Individual schools are very interested in ‘live’ data, and the EdTech industry is gradually growing more advanced in allowing live connections to data. The main thing that explains how ‘live’ your data is, is the extraction method used to collect it from the tool or database it sits within.
- Sophisticated tools allow an increasing number of API connections, which essentially are live questions between programs. For example, the Octopus BI platform can ask tools with which it has API access to extract an answer securely, bring that data in, and incorporate it with other data sources.
- ‘Mission critical tools’ schools use that sit on top of databases can be queried directly, and we can write very complex queries to pull the data out that a school needs.
- Finally, we can also use direct data imports, or tools that provide exports such as in a .CSV or an Excel file. For example, when it comes to things like NAPLAN, that data is generally extracted once a year, via a .CSV or a flat file transfer.
Sometimes, the calculation side of data visualization is hidden from a school to reduce complexity, but we believe calculation models and algorithms should be transparent.
For example: when we’re talking about calculating engagement, we measure X, Y and Z, with these weightings. Admins at the school can then switch on and off the different toggles to remove or add different variables.
This is very valuable for increasing understanding and control of data.

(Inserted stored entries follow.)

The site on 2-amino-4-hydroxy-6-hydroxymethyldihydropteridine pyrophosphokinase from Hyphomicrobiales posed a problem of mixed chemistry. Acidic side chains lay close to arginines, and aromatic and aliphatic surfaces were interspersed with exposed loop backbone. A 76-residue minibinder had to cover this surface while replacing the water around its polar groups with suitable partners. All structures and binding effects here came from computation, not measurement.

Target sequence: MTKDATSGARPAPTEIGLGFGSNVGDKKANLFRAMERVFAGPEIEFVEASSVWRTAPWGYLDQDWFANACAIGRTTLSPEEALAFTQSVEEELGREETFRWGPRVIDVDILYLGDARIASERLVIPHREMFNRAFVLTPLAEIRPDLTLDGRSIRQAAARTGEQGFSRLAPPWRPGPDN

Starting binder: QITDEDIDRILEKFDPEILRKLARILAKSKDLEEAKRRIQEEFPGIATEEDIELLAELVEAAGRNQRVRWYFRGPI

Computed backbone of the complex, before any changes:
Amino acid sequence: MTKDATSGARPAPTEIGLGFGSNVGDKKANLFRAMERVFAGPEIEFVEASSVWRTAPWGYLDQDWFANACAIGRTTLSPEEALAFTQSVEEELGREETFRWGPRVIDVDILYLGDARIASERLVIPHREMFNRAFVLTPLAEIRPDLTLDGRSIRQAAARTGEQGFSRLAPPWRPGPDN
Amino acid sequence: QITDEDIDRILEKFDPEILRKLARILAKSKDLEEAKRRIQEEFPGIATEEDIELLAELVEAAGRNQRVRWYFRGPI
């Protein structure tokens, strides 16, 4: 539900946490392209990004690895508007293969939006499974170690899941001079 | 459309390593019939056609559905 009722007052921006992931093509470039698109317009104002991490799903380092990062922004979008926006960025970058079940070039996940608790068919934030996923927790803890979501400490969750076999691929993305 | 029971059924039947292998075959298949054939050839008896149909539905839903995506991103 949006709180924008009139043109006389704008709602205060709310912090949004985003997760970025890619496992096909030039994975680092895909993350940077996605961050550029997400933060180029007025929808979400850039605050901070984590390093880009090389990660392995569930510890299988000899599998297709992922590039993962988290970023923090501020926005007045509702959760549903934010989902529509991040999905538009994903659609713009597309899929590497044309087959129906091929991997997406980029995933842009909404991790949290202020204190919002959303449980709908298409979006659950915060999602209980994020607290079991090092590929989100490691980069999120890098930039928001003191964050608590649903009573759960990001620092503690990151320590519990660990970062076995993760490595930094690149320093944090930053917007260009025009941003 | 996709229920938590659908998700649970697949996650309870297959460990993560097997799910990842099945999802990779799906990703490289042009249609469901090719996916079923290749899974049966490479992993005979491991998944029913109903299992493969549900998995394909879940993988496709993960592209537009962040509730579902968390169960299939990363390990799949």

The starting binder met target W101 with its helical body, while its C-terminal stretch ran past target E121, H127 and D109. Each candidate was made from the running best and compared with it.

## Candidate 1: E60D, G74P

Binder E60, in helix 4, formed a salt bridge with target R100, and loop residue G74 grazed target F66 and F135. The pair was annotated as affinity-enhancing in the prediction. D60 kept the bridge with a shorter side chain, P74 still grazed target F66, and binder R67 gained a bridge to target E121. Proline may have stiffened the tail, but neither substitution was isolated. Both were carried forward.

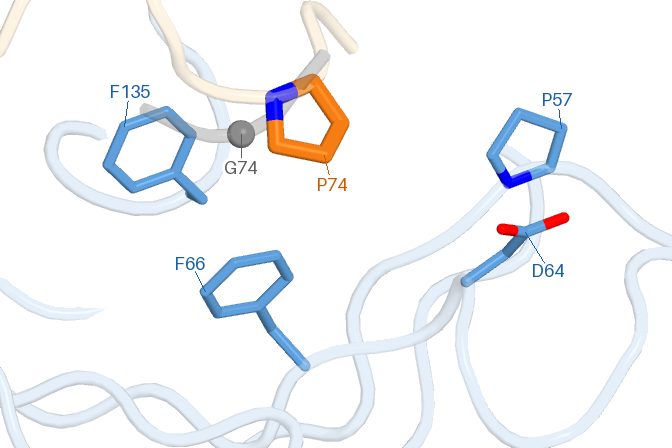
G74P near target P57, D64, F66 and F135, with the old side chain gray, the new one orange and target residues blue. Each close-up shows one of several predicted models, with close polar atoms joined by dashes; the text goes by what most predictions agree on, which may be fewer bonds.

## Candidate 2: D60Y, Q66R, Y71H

Once you’ve extracted and visualized data, where do you put it? Adoption, and frictionless access for staff, is a key consideration for schools. People must be able to access critical data in a way that’s frictionless for them, or in a way that supports an existing business process at the school, such as within a Learning Management System.
Tools like Octopus BI can support all this at once, providing a single platform for all data sources to connect to, with the output stakeholders expect, can access, and understand, such as in school and student dashboards and learner profiles.
With access such as this, an institution’s data strategy can then mature and turn to how to grow the connectivity of systems to make it easier over time for schools to connect to and extract that data, and even integrate new sources seamlessly. Once a school can confidently access and interpret their data, they can then make much better data-informed decisions on key areas like student retention, growth and success, and filling business needs.
Unification and visibility of data is a huge benefit for institutions and teachers. It provides stakeholders with insights that go beyond the traditional. It can help educators to get a sense of:
- What do I want to know?
- What is the data actually telling me? Is it easy to interpret?
- What do I do about it?
- Where do I need to focus my efforts? Where do I need to act?
Once you have some answers to these questions, you’ll have a much clearer picture of where you’re at and where to focus your time on. By consolidating the information and insights sitting inside your education tech stack, you will streamline your analytics efforts for good.